September 22, 2010
As some of you may already know from my pathetic tweet in the night, I’m laid up with some pretty intense lower back pain. According to the chiropractor, it’s not a disc (thank God), more likely a pinched nerve or swollen muscle. He pulled this and snapped that, the way chiropractors do, and I did feel better but two hours later I bend over to pick up a quarter and Pow! The invisible sniper shoots me in the back. Again.
He’s a dodgy one, my back assassin. Two weeks ago he got me while I was getting out of a car. WTF? I bike to work, run or workout every day, and yet I get walloped while getting out of a car? Yesterday, he struck again, hitting me while I was walking into my house. I wasn’t carrying anything heavy. I felt great. I. Was. Walking. Bastard grabs my lower back and squeezes, bringing me to my knees. I go a couple years without any major issues and now suddenly I’m crippled.
Funny thing (not so funny now) about my condition is how abstract the diagnosis and prognosis is. I see two specialists and while neither actually contradicts the other both have very different takes on the issue as well as its remedy. The only thing they agree about is putting ice on the pain. Whatever I do, they say, resist the temptation to use a heating pad. “No heat!” they both practically scream. So why the fuck did I install a Jacuzzi in my bathtub?
Alas, I’m also not allowed opiates for the pain. That’s another pain-filled story. Needless to say, the strongest pill I can pop is Alleve. Par-ty.
Look, I know this isn’t Web MD. You didn’t come here to read about lower back pain, mine or anyone else’s. But I’m stuck in bed, propped up by pillows with a brick of purple ice shoved down the back of my shorts. I’m kind of a one-subject man at this point. But guess what? For the first time ever my laptop is actually on my lap.

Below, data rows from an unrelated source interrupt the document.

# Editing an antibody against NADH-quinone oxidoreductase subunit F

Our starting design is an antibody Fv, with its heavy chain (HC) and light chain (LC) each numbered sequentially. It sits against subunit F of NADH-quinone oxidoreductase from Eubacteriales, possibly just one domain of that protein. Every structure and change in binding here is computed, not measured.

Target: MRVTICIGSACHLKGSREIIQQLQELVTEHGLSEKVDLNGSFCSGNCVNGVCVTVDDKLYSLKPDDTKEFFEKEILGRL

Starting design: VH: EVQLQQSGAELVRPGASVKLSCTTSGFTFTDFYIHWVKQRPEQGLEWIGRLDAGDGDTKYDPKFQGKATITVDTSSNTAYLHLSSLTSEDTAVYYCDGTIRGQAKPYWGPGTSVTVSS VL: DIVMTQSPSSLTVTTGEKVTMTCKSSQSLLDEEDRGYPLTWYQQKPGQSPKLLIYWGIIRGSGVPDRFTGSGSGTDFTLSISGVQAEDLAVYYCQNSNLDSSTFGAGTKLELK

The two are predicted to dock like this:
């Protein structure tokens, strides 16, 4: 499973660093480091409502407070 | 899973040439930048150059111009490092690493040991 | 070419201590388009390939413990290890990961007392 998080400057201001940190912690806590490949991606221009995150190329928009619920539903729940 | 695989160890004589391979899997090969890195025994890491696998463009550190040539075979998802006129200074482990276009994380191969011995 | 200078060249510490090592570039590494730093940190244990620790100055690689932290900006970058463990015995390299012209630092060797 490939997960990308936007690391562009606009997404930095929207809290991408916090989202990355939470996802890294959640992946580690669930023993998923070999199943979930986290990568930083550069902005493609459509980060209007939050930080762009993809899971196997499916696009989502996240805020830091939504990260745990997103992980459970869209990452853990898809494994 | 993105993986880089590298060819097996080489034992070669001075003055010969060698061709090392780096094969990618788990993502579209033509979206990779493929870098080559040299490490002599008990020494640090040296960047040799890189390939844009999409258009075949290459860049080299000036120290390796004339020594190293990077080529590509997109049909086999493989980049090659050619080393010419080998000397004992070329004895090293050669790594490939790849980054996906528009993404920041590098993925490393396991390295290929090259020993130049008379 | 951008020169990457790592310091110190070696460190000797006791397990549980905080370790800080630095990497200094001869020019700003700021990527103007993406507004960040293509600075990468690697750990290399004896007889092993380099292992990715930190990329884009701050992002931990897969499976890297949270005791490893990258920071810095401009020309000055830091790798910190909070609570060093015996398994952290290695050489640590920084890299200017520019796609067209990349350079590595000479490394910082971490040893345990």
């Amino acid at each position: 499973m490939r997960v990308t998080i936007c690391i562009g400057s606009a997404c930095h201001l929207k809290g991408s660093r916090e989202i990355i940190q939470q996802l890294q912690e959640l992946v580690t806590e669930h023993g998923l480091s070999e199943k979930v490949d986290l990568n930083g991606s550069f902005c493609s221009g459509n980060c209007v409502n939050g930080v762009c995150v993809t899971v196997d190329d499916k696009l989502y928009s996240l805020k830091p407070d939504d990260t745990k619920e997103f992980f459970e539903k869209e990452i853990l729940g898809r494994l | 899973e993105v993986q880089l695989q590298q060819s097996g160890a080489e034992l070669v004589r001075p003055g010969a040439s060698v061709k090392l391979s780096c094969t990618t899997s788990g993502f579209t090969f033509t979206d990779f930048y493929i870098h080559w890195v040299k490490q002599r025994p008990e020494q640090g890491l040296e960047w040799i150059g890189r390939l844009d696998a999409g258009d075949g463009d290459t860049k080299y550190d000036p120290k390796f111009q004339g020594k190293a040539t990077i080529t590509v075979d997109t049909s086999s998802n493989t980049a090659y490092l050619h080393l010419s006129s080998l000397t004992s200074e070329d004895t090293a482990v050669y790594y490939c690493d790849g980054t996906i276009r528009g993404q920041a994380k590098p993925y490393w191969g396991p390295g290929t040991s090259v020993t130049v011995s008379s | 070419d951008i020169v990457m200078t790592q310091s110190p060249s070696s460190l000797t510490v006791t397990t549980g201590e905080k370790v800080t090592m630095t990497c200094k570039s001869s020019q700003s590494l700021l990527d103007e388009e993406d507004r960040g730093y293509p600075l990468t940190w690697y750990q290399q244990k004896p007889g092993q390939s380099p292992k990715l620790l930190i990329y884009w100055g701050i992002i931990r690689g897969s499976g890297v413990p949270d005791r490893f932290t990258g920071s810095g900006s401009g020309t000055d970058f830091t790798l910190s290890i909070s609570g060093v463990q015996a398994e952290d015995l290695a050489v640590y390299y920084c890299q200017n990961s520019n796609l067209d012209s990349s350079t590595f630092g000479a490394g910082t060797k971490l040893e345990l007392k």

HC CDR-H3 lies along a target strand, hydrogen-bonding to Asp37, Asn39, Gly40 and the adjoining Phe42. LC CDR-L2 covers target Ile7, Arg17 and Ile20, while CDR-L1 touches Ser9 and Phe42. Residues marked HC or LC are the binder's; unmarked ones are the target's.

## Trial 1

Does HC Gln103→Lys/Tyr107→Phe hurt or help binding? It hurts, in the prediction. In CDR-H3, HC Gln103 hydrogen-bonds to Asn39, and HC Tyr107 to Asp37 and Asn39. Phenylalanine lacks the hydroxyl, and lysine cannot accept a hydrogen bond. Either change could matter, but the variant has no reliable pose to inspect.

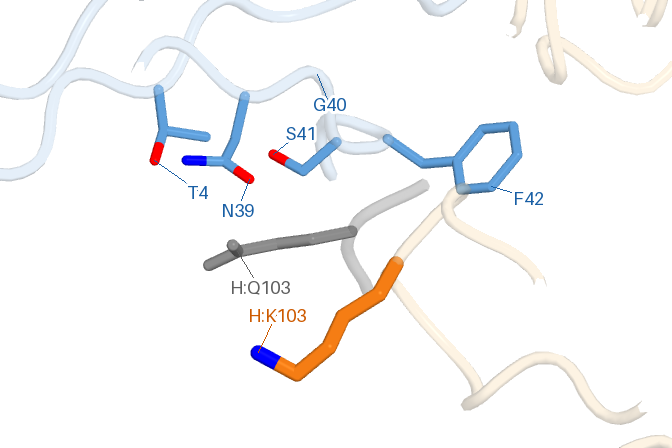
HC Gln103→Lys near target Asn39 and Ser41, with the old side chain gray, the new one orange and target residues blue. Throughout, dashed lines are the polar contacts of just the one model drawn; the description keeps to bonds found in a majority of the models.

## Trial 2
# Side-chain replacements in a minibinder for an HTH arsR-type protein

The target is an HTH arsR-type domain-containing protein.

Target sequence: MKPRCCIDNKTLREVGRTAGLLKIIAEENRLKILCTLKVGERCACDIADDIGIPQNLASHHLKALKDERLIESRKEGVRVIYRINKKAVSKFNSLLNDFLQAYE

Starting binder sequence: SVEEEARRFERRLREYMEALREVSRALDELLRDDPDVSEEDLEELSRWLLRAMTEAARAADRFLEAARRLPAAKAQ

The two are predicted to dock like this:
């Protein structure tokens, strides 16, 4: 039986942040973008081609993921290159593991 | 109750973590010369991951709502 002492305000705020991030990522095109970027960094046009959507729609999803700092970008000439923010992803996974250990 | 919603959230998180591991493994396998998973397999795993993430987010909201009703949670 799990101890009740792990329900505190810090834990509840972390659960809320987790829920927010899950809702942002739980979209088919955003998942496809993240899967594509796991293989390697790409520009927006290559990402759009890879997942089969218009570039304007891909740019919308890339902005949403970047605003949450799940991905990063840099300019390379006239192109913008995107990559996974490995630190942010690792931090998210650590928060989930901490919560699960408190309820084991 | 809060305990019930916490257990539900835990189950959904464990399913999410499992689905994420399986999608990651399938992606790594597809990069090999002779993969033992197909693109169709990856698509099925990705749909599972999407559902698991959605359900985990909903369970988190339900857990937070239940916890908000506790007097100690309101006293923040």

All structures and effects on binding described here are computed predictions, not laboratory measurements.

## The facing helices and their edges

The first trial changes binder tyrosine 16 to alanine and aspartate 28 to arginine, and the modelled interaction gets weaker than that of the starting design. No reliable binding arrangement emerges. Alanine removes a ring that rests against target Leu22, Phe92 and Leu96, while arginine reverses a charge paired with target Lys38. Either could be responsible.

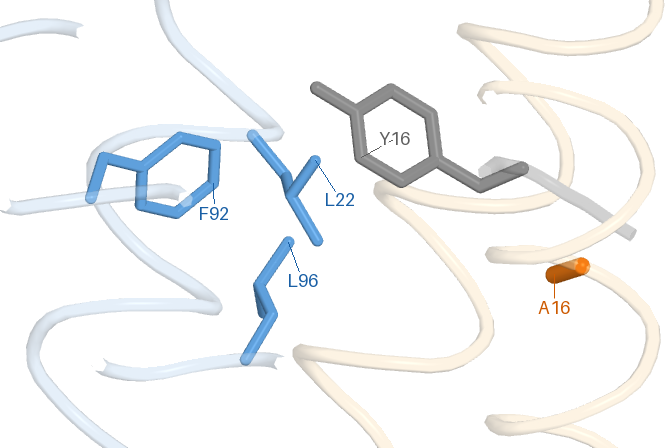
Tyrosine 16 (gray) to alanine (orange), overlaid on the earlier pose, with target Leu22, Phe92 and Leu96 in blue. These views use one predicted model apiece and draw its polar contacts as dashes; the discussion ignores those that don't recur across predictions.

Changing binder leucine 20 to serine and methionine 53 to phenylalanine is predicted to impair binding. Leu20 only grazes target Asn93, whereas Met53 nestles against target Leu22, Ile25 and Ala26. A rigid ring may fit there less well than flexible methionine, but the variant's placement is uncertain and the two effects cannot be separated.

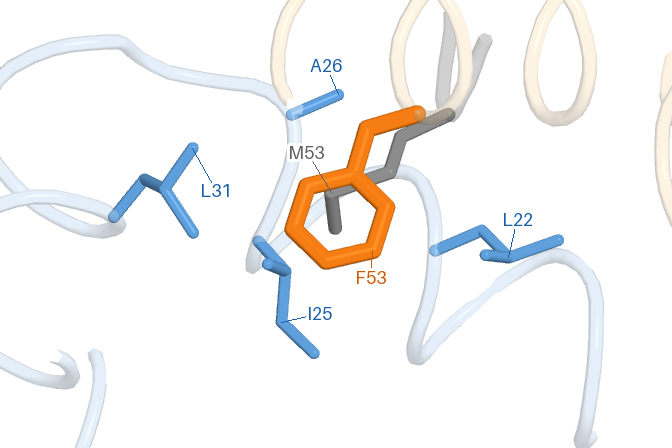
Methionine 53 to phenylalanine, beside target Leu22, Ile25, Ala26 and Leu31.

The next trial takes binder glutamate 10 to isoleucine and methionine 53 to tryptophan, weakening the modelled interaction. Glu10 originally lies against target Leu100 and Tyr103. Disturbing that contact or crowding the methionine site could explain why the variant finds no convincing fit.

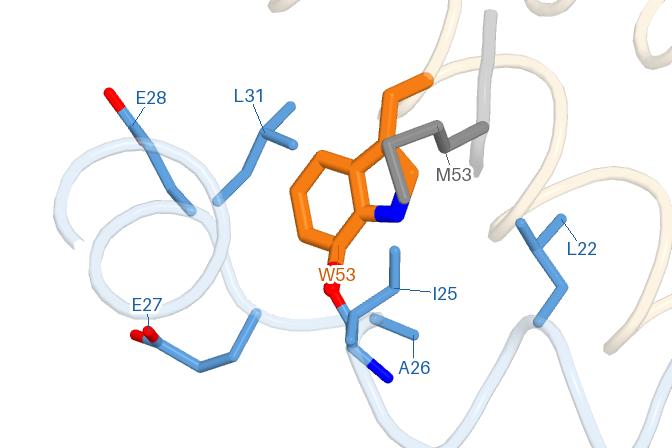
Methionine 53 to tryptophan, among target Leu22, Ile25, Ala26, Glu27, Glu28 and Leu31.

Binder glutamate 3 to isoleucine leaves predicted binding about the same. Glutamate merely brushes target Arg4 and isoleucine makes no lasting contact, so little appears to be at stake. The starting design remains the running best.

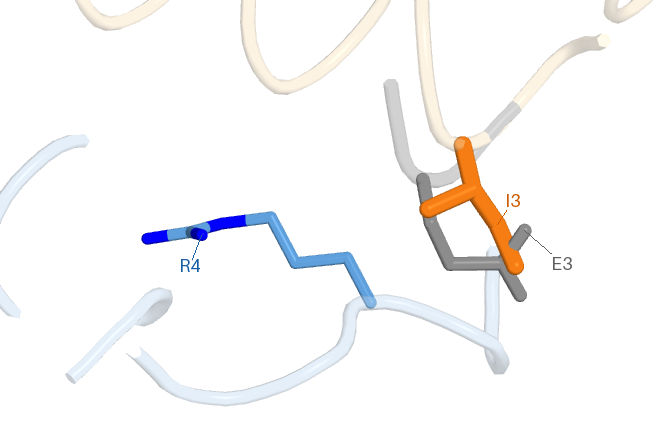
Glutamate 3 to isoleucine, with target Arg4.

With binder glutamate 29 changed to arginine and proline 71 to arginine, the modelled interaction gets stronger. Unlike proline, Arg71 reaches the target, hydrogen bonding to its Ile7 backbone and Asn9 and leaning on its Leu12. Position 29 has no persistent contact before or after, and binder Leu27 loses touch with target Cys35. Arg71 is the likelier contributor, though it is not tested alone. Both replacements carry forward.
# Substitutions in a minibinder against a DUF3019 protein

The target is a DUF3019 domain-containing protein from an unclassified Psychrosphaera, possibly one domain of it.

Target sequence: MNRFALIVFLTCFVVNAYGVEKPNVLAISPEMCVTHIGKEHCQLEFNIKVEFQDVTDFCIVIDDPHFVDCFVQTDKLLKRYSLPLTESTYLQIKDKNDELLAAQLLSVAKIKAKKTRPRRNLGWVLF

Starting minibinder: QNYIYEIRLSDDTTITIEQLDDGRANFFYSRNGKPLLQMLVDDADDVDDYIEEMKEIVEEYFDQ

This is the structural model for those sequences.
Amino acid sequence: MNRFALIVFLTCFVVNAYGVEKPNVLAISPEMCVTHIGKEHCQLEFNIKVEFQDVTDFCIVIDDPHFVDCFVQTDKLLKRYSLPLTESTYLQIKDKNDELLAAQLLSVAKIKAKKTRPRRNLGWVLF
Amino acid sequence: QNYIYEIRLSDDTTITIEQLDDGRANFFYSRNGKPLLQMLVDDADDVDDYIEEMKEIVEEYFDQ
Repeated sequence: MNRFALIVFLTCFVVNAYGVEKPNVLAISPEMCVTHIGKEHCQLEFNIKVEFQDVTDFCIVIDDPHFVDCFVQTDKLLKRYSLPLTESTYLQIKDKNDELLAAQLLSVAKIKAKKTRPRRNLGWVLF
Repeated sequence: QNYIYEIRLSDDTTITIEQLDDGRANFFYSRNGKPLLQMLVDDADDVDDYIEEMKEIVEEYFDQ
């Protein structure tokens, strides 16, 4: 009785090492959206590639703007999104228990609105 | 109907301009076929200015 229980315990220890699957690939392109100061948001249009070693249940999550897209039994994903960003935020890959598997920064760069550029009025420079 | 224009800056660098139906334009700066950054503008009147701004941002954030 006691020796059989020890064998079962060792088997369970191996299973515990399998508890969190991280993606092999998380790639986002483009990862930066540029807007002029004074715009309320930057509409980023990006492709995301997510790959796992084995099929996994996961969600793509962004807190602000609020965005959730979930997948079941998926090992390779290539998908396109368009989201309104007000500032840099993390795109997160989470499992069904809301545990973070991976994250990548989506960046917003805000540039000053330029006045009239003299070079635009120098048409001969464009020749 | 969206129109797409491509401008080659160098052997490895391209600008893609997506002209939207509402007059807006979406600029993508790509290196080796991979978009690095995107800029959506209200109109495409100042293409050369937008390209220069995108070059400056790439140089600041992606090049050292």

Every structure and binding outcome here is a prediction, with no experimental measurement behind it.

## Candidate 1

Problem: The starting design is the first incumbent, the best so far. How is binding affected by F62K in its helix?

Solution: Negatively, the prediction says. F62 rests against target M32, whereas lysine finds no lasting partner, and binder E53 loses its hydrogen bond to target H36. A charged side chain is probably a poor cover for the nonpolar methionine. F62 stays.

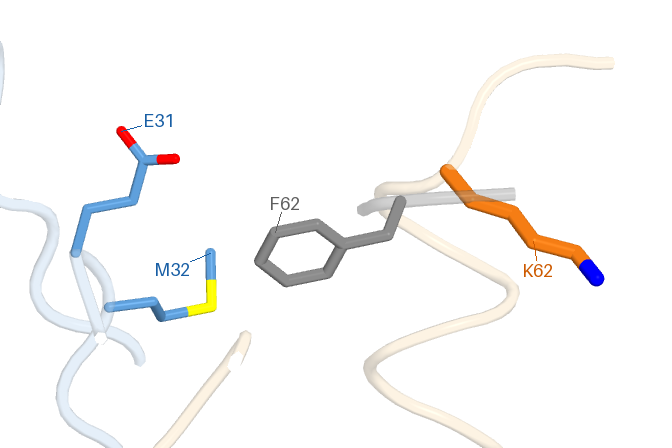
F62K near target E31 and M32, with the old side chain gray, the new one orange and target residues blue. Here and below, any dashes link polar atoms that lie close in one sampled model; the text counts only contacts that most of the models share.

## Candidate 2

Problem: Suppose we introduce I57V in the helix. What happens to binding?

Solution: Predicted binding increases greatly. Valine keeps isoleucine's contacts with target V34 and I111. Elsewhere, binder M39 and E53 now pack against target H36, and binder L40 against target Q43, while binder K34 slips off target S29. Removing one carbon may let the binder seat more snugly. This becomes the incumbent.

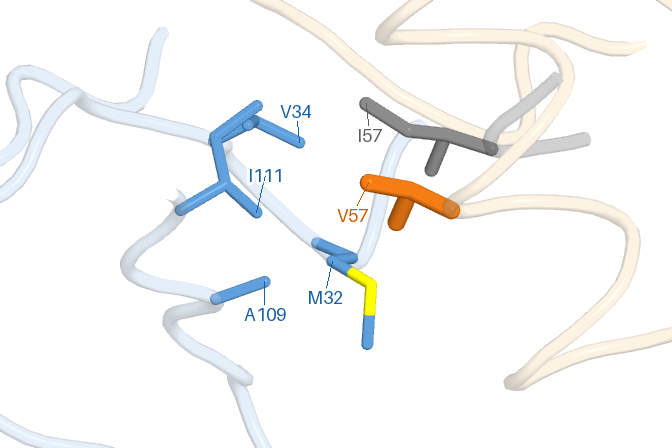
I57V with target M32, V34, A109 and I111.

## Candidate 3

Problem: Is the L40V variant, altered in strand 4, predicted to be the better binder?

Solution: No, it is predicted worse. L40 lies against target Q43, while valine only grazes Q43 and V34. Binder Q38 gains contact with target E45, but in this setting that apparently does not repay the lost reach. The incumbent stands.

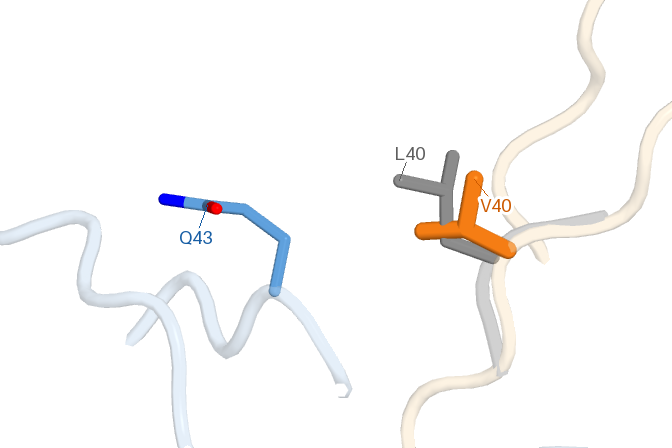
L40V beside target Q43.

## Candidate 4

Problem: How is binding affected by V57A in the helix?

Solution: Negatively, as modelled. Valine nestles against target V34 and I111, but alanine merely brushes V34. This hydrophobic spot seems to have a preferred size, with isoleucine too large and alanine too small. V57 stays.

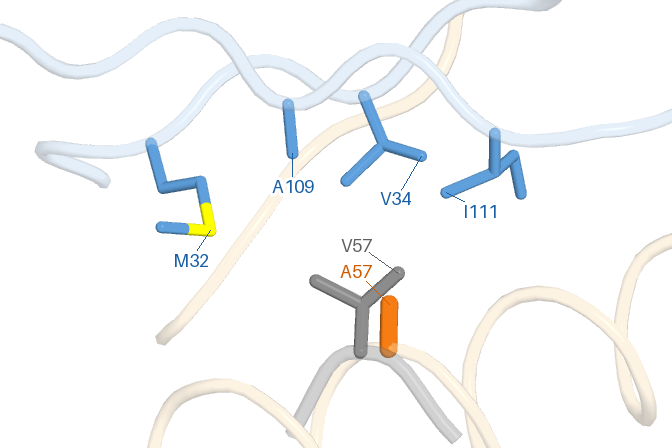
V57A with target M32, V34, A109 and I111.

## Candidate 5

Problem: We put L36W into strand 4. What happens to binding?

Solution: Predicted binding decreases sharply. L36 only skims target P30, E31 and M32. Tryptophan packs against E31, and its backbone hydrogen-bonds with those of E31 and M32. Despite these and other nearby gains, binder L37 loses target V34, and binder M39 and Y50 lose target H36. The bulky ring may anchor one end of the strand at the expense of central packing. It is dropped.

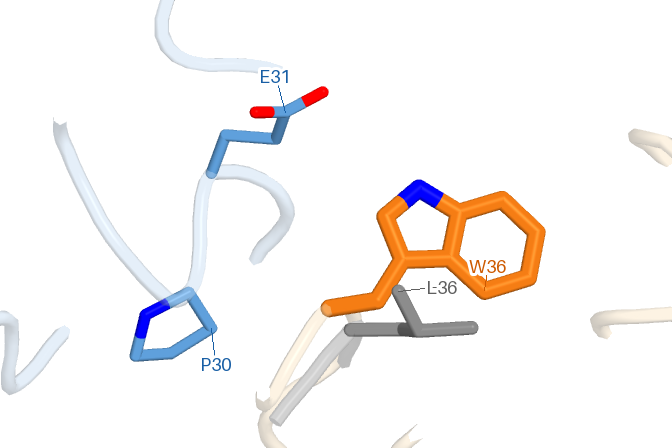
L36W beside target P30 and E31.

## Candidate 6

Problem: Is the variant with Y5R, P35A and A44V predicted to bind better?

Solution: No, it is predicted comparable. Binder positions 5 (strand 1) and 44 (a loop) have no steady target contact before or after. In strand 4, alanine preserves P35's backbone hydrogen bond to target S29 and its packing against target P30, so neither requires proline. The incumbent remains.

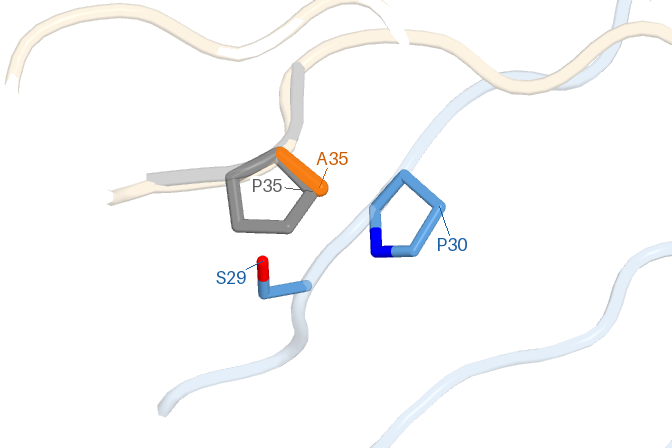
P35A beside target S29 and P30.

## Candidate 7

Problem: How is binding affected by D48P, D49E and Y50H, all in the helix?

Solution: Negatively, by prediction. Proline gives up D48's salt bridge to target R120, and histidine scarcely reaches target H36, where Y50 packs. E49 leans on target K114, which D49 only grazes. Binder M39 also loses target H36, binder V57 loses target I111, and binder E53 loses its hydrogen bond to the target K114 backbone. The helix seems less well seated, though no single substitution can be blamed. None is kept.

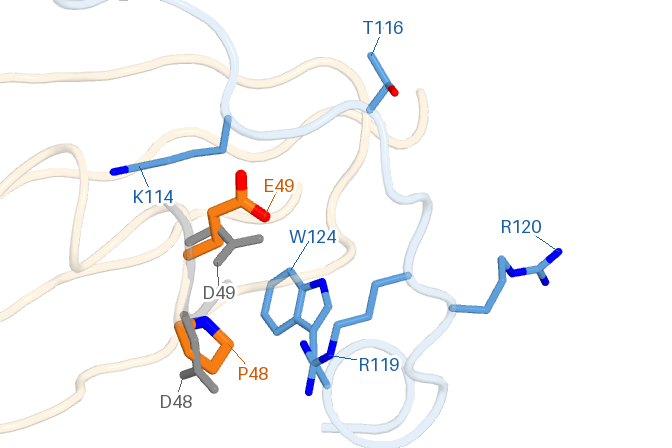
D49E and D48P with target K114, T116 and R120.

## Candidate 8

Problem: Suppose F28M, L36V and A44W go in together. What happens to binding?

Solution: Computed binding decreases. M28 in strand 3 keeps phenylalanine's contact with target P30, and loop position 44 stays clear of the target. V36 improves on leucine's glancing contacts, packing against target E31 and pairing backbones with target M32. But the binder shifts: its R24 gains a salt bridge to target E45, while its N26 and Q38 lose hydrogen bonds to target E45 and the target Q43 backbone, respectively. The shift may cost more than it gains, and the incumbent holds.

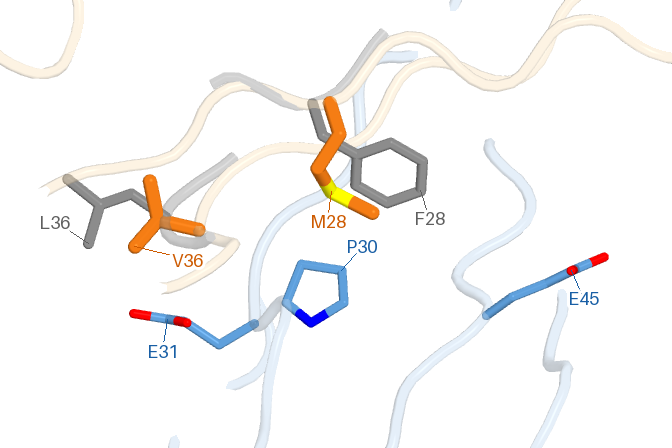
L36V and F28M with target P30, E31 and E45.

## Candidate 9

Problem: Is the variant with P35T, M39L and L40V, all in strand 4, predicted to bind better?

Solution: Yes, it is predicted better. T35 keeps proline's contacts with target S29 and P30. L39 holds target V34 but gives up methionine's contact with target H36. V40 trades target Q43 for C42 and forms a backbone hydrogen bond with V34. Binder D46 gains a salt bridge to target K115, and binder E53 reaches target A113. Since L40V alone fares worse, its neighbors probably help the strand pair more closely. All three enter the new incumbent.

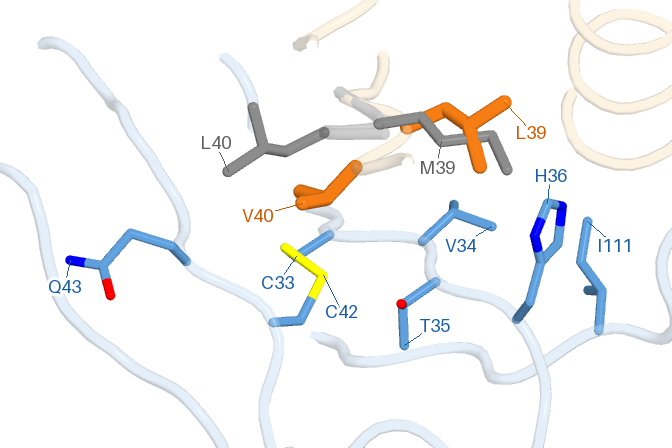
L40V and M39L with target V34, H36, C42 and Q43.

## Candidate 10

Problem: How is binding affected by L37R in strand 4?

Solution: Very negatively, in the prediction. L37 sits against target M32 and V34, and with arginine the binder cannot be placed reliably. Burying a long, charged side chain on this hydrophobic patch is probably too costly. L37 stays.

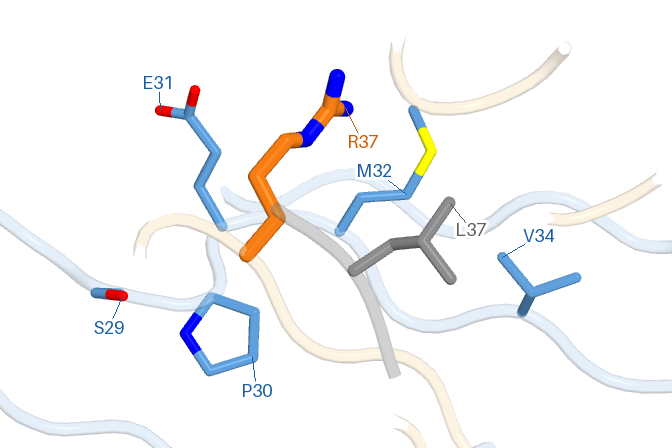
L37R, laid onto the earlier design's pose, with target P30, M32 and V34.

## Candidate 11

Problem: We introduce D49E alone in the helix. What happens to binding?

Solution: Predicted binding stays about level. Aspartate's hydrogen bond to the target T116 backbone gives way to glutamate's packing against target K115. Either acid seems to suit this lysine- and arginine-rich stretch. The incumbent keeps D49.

I remind myself of Jimmy Stewart’s wheelchair-bound character in “Rear Window.” His obsessive nuttiness. Even without meds, I’m getting weird thoughts. Like, what if I’m stuck this way forever? What if I can never ride a bicycle again? Or how am I gonna use the goddamned toilet? It’s kind of scary actually. But then I think about all the people who really do live with pain; pain far worse than mine. How torturous it must be not being able to sit down and eat a bowl of Cheerios because bending the torso sends agonizing flares down your legs. Tonight I can relate.
One last indignity: while hobbling into my study to grab a book I notice a dog turd on the floor. It came from the tiny terrier (Elmo) belonging to my girls. I cannot bend over to pick it up and so I stand there, holding a bag of ice on my ass, staring at this piece of petrifying poop and think: this must be a lesson in humility. At least I haven’t lost my sense of humor. Yet.